First of all, i want to build it in hardware so i need this in "digital operations" like "and" or "xor".
So I tried myself in a $GF(2^4)$. With the minimal polynom $z^4+z+1$:
$$a(z) = a_0 + a_1 \cdot z + a_2 \cdot z^2 + a_3 \cdot z^3$$
$$[a(z)]^3 = a_0 + a_1 \cdot z^3 + a_2 \cdot z^6 + a_3\cdot z^9 $$
$$= a_0 + a_1 \cdot z^3 + a_2 \cdot (z^3 + z^2) + a_3 c\dot (z^3+z)$$
$$= a_0 + a_1 \cdot z + a_2 \cdot z^2 + (a_1+a_2+a_3) \cdot z^3$$
Now i have to replace $(a_0, a_1, a_2, a_3)$ by $(a_0, a_3, a_2, a_1 + a_2 + a_3)$ The + operator is just a xor. This is functional.

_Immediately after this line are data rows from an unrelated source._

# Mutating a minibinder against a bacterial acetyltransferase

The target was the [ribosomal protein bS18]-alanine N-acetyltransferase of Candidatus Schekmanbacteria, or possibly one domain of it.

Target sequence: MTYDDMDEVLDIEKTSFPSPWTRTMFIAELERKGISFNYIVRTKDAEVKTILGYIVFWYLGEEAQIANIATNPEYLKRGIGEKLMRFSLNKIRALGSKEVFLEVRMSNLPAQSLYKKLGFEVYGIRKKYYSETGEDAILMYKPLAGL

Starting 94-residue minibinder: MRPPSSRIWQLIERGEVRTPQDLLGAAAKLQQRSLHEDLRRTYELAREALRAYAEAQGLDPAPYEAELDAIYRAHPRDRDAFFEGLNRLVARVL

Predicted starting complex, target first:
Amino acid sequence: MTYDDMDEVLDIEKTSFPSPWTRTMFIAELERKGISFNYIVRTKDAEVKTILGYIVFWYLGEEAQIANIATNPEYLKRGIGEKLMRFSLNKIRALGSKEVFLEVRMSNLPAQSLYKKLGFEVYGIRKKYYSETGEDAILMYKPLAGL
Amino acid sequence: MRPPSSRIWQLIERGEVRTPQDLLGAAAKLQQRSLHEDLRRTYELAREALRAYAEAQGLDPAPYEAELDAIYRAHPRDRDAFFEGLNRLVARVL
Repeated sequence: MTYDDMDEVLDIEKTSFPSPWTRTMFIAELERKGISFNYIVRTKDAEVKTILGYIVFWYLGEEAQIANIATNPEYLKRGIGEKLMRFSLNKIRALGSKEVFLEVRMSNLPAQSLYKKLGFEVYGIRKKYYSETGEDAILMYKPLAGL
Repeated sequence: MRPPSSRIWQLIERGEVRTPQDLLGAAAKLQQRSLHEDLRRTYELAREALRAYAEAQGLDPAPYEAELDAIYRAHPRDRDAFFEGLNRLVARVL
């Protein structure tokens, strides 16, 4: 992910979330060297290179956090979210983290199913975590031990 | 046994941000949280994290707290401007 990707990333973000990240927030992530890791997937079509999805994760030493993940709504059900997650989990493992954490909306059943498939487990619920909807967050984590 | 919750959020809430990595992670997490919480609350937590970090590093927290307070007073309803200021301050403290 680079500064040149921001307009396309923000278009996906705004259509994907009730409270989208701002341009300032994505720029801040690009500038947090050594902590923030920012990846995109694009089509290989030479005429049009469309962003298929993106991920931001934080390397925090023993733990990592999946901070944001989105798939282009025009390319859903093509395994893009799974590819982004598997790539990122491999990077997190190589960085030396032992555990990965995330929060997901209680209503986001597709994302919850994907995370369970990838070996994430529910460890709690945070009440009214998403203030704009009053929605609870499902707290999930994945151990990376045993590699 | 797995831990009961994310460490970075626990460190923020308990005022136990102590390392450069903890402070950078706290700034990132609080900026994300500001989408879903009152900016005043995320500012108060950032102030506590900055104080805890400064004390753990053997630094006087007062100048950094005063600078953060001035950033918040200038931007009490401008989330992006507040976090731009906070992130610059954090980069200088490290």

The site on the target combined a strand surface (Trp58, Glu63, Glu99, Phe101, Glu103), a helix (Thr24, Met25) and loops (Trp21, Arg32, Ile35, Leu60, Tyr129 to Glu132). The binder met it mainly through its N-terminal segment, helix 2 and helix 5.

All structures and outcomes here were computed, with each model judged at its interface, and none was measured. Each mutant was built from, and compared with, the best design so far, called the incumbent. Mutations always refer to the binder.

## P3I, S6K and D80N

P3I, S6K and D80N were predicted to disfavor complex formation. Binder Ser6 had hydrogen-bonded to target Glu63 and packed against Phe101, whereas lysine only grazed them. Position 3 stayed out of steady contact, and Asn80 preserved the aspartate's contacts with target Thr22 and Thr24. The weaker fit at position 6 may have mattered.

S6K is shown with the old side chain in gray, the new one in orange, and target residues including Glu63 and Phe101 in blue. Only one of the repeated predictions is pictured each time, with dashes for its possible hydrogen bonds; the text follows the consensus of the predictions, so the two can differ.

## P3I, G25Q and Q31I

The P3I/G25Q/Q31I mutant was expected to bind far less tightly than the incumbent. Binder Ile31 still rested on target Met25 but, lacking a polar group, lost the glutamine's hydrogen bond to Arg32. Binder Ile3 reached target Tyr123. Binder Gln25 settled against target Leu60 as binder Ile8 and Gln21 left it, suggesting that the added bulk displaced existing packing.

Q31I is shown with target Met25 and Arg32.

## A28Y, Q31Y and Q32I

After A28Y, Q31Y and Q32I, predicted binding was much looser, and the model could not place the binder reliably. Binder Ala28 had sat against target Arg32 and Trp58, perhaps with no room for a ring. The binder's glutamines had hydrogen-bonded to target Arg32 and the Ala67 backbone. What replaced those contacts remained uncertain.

If i do it on $GF(2^6)$ with minimal polynom $z^6+z+1$:
$$a(z) = a_0 + a_1 \cdot z + a_2 \cdot z^2 + a_3 \cdot z^3 + a_4 \cdot z^4 + a_5 c\dot z^5$$
$$[a(z)]^3 = a_0 + a_1 \cdot z^3 + a_2 \cdot z^6 + a_3 \cdot z^9 + a_4 \cdot z^12 + a_5 \cdot z^15$$
$$[a(z)]^3 = a_0 + a_1 \cdot z^3 + a_2 \cdot (z+1) + a_3 \cdot (z^4+z^3) + a_4 \cdot (z^2+1) + a_5 \cdot (z^5+z^3)$$
$$[a(z)]^3 = (a_0 + a_2 + a_4) + a_2 \cdot z + a_4 \cdot z^2 + (a_1 + a_3 + a_5) \cdot z^3 + a_3 \cdot z^4 + a_5 \cdot z^5$$
Now i should replace $(a_0, a_1, a_2, a_3, a_4, a_5)$ with $(a_0+a_2+a_4, a_2, a_4, a_1 + a_3 + a_5, a_3 ,a_5)$ For example if i want to take the power of 3 from $a^11= 100011$, it should give $a^33 = 010010$.
For new $a_5: a_5 = 1$
For new $a_4: a_3 = 0$
For new $a_3: a_1 + a_3 + a_5 = 1 + 0 + 0 = 1$
For new $a_2: a_4 = 0$
For new $a_1: a_2 = 0$
For new $a_0: a_0+a_2+a_4 = 1 + 0 + 0 = 1$
makes = 101001 which is $a^23$
Why it works on $GF(2^4)$ and not on $GF(2^6)$? What is my mistake?